Date of Award

Spring 5-19-2018

Degree Type

Dissertation

Degree Name

Executive Ed.D. in Education Leadership Management and Policy

Department

Education Leadership, Management and Policy

Advisor

Joseph Stetar, Ph.D.

Committee Member

Michael Kuchar, Ph.D.

Committee Member

William Ronzitti, Ph.D.

Committee Member

Lauren Schoen, Ed.D.

Keywords

School administrator, Bullying victim, Perpetrator of bullying, Bullying, Peer victimization, Elementary school student, Parental involvement, Anti-Bullying Bill of Rights, School climate

Abstract

It is common for school administrators to be unaware of school bullying that has occurred because students typically conceal it. Yet recent legislation has made schools responsible for eliminating bullying. Research indicates that students who choose to reveal victimization are more likely to tell a trusted parent than school personnel.Consequently, the information gained through parental reporting is essential to the school’s ability to help students and conduct interventions and prevention efforts in general. Examining the relationship between parental perceptions of the school climate and their inclination to report student victimization offers valuable information that can aide schools in combating bullying.

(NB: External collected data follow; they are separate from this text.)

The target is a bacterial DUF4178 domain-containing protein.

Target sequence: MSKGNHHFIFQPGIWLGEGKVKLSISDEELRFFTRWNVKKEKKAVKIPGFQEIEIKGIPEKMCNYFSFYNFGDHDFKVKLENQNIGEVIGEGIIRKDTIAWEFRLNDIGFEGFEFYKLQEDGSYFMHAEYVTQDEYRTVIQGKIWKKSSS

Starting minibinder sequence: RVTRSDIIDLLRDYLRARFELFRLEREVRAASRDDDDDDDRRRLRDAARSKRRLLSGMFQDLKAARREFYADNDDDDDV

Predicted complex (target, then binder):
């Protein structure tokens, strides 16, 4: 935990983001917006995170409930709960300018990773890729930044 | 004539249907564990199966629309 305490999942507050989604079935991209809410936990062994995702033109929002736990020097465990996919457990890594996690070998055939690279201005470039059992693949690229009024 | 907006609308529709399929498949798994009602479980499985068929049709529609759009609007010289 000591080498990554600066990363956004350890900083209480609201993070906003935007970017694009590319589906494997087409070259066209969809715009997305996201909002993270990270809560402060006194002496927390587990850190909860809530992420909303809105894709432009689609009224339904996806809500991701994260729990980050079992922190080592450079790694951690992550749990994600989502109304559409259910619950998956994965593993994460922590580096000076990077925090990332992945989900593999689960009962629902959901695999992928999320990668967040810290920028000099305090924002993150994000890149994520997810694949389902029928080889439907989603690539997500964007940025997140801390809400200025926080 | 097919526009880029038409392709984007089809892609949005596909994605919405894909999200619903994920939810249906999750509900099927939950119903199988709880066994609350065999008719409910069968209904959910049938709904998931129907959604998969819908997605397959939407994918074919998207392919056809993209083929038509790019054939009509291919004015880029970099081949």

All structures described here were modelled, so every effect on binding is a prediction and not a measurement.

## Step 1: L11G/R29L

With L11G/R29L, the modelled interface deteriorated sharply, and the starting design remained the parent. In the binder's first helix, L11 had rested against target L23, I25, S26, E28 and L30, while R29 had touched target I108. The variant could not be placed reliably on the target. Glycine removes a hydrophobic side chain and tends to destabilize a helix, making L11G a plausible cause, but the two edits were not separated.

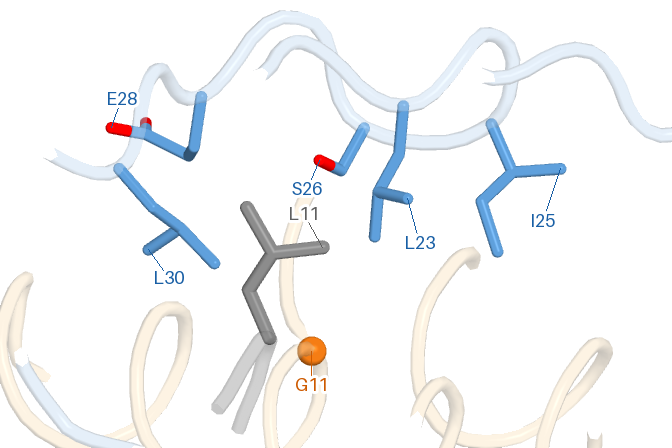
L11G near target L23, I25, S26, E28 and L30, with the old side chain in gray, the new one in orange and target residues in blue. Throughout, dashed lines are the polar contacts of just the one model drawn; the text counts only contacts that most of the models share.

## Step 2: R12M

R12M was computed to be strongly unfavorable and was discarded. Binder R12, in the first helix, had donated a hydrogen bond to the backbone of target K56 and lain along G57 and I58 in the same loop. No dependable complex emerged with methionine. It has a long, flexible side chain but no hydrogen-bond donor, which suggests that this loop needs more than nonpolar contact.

The current study was based on the following overriding research question: What relationship, if any, exists between suburban elementary school parents’ perceptions of the school’s climate and their inclination to report a bullying incident to a school administrator? The three underlying research questions were as follows: 1) What relationship, if any, exists between suburban elementary school parents’ perceptions of the degree to which parents are incorporated into school life and their inclination to report a bullying incident to a school administrator? 2) What relationship, if any, exists between suburban elementary school parents’ perceptions of the school’s academic climate, including their satisfaction with the overall instructional quality, and their inclination to report a bullying incident to a school administrator? 3) What relationship, if any, exists between suburban elementary school parents’ perceptions of the degree to which the school’s communications and administrative efforts are open, honest, sincere, and fair and their inclination to report a bullying incident to a school administrator? This quantitative study employed primary data consisting of New Jersey School Climate Parent Survey results and responses to four bullying questions and six demographic questions. The parents of students in kindergarten through fifth grade served as the participants. The results were statistically significant but moderately weak for the first research question and statistically significant but weak for the third.

Given the important goal of assisting victimized youth and ameliorating bullying, it is essential for even moderately weak and weak results to lead to action. Therefore, resources should be allocated toward improving school climate because of its link with increasing parental willingness to reveal their child’s victimization. Through increased collaboration, parents and administrators can better understand victimization in their schools and be more capable of intervening effectively.